| EXERCISE REQUIREMENTS |
Each line below containing the word "Repeated" needs to be shown.

| STORED DATA |
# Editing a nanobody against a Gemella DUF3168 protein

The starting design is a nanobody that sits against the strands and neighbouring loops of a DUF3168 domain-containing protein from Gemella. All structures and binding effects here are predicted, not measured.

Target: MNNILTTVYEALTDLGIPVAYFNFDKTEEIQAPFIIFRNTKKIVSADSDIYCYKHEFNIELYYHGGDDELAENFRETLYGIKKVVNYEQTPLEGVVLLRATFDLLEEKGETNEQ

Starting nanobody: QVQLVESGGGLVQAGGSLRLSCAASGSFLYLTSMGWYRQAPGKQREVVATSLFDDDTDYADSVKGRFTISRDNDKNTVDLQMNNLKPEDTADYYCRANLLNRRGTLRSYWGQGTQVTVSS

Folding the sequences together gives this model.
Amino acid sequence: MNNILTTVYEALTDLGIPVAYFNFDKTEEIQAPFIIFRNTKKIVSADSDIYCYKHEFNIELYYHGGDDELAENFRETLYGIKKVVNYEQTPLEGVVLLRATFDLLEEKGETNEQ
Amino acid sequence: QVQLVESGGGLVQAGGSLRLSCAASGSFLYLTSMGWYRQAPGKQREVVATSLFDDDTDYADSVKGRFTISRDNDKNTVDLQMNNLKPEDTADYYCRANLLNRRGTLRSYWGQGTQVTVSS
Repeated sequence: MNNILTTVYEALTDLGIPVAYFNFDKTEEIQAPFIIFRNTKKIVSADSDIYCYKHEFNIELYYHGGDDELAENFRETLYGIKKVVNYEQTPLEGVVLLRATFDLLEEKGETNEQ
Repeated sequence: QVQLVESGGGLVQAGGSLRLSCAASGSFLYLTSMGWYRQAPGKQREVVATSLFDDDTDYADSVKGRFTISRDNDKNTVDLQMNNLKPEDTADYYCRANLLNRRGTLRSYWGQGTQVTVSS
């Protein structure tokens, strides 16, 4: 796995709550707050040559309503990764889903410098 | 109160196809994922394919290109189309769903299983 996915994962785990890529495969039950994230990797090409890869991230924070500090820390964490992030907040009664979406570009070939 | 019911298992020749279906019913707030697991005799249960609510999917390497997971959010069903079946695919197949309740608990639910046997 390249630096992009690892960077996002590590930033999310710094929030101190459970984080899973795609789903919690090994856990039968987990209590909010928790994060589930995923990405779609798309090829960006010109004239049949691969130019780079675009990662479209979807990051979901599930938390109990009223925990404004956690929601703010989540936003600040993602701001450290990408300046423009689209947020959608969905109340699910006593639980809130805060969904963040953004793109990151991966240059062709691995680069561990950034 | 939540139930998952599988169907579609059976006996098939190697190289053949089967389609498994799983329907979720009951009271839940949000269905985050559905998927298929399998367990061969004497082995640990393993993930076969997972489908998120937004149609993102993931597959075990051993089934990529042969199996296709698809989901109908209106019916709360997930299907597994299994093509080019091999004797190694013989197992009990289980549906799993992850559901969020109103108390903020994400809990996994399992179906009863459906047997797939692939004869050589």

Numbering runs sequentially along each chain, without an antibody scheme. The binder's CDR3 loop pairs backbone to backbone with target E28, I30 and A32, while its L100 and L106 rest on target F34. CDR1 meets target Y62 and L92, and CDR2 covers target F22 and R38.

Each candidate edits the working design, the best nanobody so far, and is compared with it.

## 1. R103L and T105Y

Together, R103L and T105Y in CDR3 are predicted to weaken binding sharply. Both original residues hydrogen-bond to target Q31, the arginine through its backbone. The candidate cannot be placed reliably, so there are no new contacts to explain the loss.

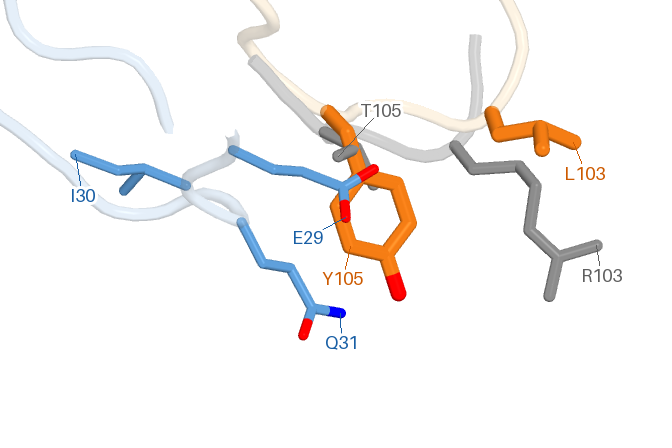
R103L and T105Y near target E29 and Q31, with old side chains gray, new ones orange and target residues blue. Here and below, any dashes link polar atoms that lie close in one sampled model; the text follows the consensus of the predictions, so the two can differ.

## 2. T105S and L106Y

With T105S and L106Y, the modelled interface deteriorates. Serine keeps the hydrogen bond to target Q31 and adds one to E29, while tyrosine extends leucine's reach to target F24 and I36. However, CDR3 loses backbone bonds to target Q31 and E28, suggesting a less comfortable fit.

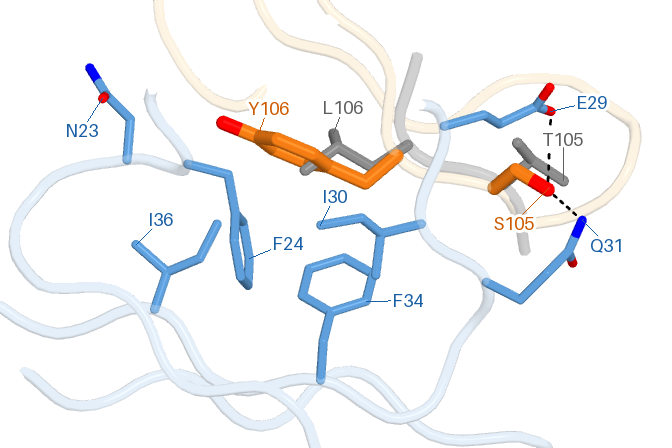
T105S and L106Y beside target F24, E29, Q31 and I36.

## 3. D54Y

| ANSWER FOR THE TASK |
Repeated sequence: MNNILTTVYEALTDLGIPVAYFNFDKTEEIQAPFIIFRNTKKIVSADSDIYCYKHEFNIELYYHGGDDELAENFRETLYGIKKVVNYEQTPLEGVVLLRATFDLLEEKGETNEQ
Repeated sequence: QVQLVESGGGLVQAGGSLRLSCAASGSFLYLTSMGWYRQAPGKQREVVATSLFDDDTDYADSVKGRFTISRDNDKNTVDLQMNNLKPEDTADYYCRANLLNRRGTLRSYWGQGTQVTVSS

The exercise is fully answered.